(Alliance News) - Shares in Reckitt Benckiser Group PLC on Tuesday rose after the Financial Times reported an activist investor has built a stake in the company.

Shares in the Slough, England-based maker of antiseptic brand Dettol and painkiller Nurofen rose 1.0% to 4,582.00 pence each in London on Tuesday.

The FT said activist investor Eminence Capital, which has been leading an activist campaign against FTSE 100-listed gambling group Entain PLC, owns at least 0.5% of Reckitt's stock, after it began buying up shares in March as they sank towards an all-time low, according to people familiar with the matter.

https://www.ft.com/content/cd039da0-98cb-4472-bcee-b8f7f42ac2d5

Shares In Reckitt, which also makes sore throat medicine Strepsils and indigestion remedy Gaviscon, fell heavily in March after a US jury ruled that one of its infant formulas had caused the death of a premature infant, and ordered the consumer goods company to pay USD60 million in damages.

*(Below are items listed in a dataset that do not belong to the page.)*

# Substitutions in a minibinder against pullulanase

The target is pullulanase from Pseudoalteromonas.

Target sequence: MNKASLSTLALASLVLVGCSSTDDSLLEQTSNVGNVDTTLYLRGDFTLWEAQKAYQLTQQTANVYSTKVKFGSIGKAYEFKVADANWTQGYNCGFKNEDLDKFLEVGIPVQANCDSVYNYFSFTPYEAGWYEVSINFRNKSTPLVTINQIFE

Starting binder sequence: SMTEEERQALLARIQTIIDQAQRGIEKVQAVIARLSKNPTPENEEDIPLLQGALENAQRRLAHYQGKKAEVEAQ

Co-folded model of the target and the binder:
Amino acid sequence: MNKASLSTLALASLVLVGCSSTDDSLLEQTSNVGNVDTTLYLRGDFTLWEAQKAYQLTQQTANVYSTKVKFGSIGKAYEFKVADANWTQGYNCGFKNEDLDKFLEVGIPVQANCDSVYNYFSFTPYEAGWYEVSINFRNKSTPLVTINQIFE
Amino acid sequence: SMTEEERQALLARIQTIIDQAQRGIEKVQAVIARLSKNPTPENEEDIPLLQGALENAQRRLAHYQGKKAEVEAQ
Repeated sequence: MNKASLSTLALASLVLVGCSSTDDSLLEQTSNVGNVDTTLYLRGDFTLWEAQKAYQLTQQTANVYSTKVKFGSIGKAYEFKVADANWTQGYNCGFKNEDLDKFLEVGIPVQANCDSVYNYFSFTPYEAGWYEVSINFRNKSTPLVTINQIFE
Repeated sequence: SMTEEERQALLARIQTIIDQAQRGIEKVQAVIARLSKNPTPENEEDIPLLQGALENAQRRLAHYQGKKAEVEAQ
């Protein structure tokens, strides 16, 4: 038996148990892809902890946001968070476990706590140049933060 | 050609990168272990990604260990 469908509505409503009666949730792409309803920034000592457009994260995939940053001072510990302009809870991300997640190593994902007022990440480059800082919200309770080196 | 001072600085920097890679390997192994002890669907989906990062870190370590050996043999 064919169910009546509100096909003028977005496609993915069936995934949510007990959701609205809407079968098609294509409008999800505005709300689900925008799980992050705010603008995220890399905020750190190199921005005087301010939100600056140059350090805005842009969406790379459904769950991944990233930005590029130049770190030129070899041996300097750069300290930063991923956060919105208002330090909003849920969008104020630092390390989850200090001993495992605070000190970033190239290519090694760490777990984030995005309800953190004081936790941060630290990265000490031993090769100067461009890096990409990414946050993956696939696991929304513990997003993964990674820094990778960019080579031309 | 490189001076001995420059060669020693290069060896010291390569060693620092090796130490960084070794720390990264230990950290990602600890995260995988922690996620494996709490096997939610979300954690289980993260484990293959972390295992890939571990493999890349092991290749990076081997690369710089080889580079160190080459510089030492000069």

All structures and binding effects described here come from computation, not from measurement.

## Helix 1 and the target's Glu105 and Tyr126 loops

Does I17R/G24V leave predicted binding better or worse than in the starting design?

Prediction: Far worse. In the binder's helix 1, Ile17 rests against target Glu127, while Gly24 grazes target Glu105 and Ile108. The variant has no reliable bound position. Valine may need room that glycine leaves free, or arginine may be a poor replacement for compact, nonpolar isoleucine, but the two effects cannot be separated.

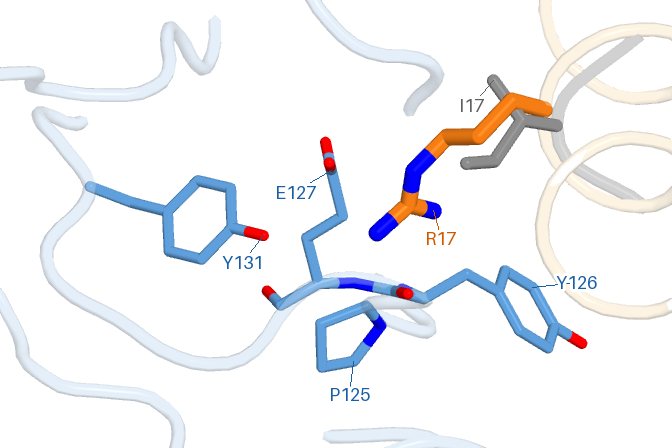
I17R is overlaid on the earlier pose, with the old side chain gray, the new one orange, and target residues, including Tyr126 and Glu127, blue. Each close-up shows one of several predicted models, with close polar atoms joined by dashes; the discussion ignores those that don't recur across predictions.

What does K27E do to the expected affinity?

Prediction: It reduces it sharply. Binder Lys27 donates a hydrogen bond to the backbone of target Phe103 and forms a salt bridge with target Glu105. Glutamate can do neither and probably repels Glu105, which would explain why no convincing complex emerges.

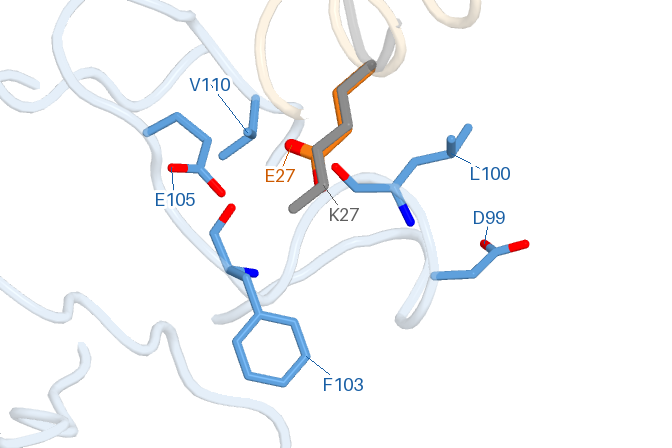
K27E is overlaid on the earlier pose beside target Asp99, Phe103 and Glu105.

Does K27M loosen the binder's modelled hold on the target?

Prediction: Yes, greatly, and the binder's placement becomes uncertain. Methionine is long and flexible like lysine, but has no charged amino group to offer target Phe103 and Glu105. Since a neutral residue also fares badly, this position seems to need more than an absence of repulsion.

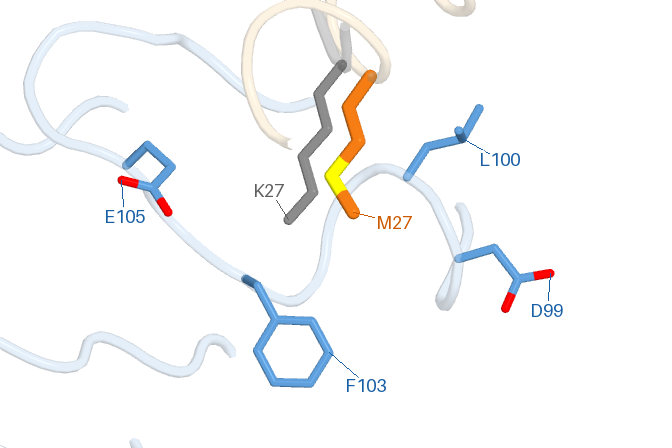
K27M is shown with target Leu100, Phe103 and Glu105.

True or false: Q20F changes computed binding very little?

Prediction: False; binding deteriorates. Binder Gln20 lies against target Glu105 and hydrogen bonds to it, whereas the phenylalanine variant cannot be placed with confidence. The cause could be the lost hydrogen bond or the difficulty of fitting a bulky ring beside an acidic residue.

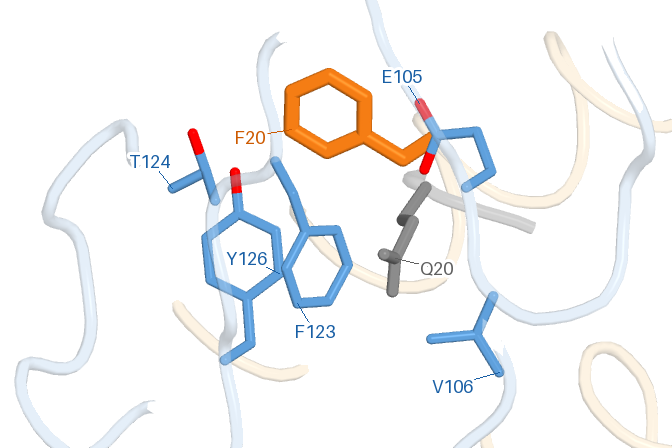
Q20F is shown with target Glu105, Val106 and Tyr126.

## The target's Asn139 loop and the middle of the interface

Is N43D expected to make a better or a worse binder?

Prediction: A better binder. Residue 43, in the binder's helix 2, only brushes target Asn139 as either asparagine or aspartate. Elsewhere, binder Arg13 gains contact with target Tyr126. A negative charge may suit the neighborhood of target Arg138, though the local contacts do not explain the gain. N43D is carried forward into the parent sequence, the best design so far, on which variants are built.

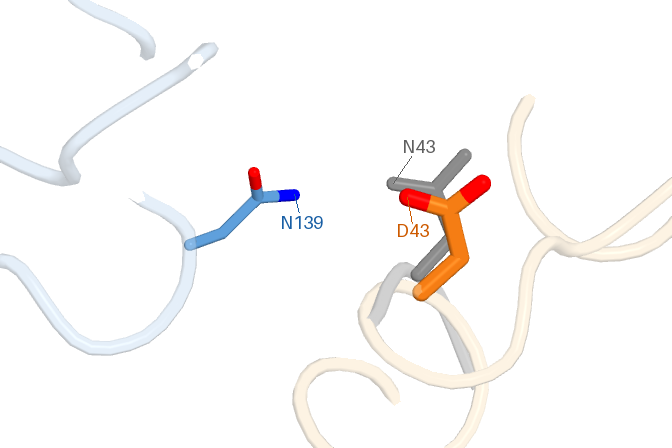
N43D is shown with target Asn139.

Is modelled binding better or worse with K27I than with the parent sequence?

The FT said the presence of the New York-based activist fund, which has around USD6.7 billion of assets under management was likely to increase calls for Chief Executive Kris Licht to push through a sale of the baby formula division.

Eminence also believed Reckitt's management could do more to improve operating margins, which have shrunk in recent years, the report added.

Other activist investors were also circling Reckitt, the FT said, citing people familiar with the matter, with investors believing that the fallout from the Illinois jury's verdict had disproportionately weighed down its stock price.

Reckitt has vowed to pursue all options to overturn the verdict.

"We continue to believe that the allegations from the plaintiff's lawyers in this case were not supported by the science or experts in the medical community. This was underscored during the trial by a dozen neonatologists," the company said in March.